Sakai’s captain and first lieutenant were killed in that first battle. Countless others died or were wounded.
“All of us were green. None of our officers had been in combat. We didn’t have a chance,” he says. “It was broad daylight, but somehow we were able to find cover and start firing back.”
Things got worse in October 1944, when the 442nd went to France with orders to liberate Bruyères, a village surrounded by four mountains where a key railroad line was controlled by the Nazis. The mission was to take the railroad.
“We were moving through a flat area, next to the railroad tracks, when the Germans started sending everything down on us from the hills. We had no choice but to go up after them,” Sakai says.
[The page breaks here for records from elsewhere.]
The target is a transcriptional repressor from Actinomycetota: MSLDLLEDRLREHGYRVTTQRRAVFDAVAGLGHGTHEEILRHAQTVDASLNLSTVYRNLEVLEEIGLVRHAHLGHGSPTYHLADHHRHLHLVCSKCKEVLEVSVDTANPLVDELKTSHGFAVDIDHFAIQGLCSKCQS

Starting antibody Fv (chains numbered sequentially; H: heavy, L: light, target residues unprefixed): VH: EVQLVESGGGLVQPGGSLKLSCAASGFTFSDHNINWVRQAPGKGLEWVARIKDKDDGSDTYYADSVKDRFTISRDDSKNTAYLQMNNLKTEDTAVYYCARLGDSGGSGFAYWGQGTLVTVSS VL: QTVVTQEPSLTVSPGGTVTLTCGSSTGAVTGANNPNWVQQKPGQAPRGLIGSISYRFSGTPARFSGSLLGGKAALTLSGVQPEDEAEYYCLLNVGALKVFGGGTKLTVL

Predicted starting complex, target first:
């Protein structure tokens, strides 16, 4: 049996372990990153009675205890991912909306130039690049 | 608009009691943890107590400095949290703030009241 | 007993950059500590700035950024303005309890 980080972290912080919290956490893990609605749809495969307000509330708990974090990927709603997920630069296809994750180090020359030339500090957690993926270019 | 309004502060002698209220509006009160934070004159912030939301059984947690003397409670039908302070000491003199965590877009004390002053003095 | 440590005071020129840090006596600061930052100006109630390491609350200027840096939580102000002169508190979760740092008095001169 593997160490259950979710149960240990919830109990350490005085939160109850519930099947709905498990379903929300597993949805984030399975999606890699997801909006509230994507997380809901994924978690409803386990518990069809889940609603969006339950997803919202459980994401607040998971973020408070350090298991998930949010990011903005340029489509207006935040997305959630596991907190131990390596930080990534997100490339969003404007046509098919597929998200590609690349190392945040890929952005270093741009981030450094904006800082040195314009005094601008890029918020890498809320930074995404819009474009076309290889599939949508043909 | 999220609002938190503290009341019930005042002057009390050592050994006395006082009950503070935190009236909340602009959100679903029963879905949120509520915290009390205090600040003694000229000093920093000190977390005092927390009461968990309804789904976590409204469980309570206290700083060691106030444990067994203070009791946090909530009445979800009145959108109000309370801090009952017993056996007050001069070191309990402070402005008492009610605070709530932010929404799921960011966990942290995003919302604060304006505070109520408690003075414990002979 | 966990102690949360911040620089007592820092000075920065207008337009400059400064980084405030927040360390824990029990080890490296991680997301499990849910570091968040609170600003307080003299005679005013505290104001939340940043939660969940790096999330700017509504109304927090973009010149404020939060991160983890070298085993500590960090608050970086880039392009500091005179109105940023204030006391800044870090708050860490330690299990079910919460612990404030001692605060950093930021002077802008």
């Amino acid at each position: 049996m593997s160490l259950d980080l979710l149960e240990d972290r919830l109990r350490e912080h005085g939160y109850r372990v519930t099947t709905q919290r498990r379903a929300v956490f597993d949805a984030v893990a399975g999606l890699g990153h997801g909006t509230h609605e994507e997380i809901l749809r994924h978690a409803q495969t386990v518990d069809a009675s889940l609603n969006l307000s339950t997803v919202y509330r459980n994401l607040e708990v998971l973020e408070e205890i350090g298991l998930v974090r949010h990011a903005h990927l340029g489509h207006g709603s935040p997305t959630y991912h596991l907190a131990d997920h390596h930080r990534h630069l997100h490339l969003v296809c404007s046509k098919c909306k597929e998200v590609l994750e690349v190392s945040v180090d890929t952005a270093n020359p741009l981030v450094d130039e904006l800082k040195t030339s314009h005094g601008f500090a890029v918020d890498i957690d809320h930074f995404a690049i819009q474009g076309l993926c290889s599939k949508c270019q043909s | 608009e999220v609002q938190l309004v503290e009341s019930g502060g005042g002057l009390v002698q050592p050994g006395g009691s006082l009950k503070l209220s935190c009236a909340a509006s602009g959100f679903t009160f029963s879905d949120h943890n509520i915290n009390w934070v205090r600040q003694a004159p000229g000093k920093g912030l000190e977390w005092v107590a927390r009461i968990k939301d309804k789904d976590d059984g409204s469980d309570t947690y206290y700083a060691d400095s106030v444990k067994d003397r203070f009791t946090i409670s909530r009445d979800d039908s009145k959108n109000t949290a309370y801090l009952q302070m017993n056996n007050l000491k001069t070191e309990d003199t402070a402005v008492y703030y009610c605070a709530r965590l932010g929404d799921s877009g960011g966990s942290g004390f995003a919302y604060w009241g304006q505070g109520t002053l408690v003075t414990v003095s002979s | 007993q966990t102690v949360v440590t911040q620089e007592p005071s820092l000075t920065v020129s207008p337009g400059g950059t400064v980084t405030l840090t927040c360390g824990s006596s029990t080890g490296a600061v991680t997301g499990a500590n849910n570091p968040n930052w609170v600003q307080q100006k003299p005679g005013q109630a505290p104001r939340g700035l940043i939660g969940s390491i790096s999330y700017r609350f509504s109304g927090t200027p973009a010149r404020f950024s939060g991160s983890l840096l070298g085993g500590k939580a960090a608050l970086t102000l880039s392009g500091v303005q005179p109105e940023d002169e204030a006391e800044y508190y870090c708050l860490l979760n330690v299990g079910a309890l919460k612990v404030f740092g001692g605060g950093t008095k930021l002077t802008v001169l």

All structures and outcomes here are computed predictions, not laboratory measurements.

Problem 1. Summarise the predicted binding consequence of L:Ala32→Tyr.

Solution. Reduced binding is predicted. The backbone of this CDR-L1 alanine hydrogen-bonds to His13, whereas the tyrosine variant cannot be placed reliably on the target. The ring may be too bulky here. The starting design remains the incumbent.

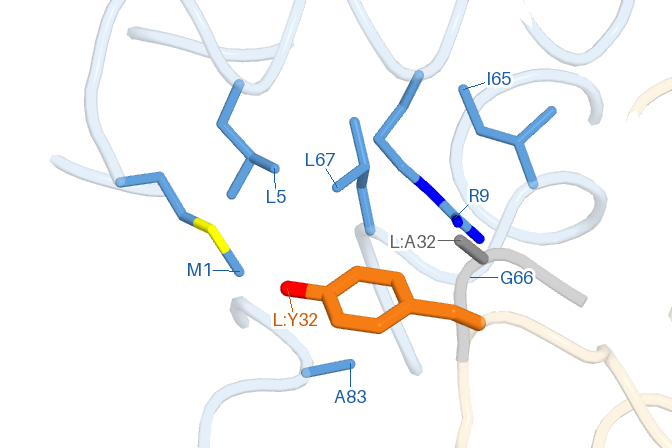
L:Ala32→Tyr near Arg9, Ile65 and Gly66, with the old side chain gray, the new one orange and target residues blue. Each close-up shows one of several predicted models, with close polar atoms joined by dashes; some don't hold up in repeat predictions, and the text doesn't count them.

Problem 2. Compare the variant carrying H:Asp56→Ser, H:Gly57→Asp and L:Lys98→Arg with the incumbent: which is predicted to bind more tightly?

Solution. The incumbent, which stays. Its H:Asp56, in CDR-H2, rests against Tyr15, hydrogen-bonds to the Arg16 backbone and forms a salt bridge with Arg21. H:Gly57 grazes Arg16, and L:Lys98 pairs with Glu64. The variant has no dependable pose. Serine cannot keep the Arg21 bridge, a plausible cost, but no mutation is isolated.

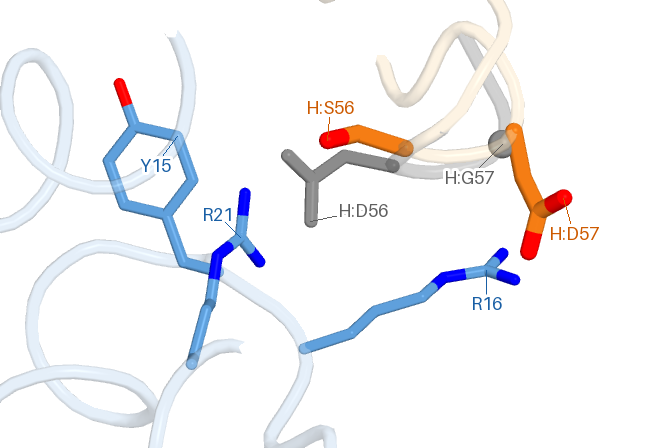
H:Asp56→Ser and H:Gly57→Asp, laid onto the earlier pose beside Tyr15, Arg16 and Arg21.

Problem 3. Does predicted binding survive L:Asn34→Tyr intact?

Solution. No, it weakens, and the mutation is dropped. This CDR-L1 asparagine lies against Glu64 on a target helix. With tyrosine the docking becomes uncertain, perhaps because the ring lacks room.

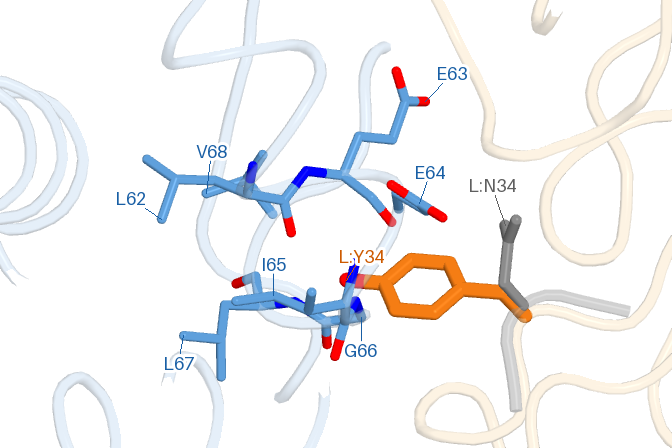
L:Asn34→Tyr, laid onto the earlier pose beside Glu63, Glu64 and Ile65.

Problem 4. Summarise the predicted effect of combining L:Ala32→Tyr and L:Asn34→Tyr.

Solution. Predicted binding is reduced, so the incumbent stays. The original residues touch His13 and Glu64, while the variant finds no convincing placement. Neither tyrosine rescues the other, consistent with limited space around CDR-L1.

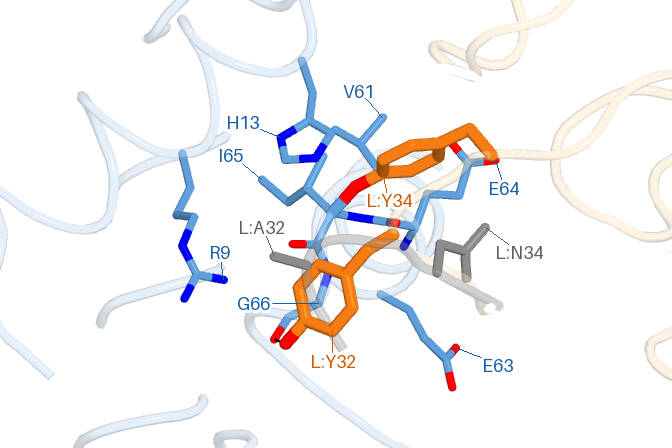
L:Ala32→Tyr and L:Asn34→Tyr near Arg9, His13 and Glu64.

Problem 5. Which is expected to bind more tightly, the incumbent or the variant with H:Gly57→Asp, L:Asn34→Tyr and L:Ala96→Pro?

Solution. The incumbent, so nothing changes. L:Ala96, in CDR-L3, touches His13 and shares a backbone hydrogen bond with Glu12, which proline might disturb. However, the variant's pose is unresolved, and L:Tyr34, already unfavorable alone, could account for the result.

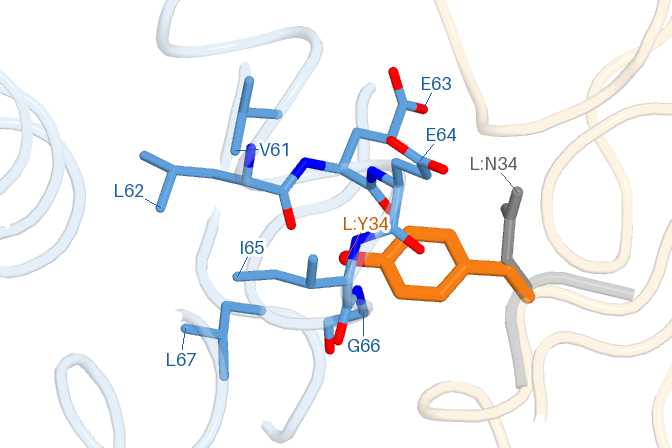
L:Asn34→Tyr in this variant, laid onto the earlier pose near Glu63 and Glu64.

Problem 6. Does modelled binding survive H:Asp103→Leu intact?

As they ascended the mountain, the German army opened fire with 88mm anti-aircraft guns—weapons designed to shoot down planes thousands of feet in the sky.
“They mounted them on half-tracks and lowered them to shoot at infantry,” Sakai says. “The shells are screaming as they’re coming at you, blowing the trees into splinters, knocking branches off on top of you, sometimes even blowing trees in half. Guys were getting crushed. It was horrible.”
The violent, eight-day struggle took place in a frigid rainstorm, but on Oct. 23, the Americans drove the Nazis off the mountain, then flushed them out of the houses in the village.
After two days of rest, the 442nd was summoned again, this time to come to the aid of the 141st regiment of the 36th division, which had been surrounded by German troops on a mountain five miles ahead of the rest of the American forces.
“Gen. [John] Dahlquist was in a race with [Gen. George] Patton to be the first to cross the German border. He commanded the 141st to go charging in, ahead of everybody else. It was a huge mistake. The Germans just let them go, then surrounded them,” Sakai says.
Dahlquist initially sent his second and third battalions into the fray, but made no headway, so on Oct. 25, 1944, he called the 442nd to help rescue the unit, which was composed almost entirely of Texans.
“Our push took five days. We were chasing the Germans from one mountainside to another, uphill all the way. They’d get to a high point and open up on us with machine guns,” Sakai recounts. “The only way we could get them was to get close enough to throw hand grenades. Our casualties were extremely high. It was basically a ‘banzai charge,’ which is all-out, go for broke, everybody shooting, going as far as they could go, one hill after another, until they got shot down.”
The 442nd’s third battalion, which began with about 250 troops, went first. Eight men made it out.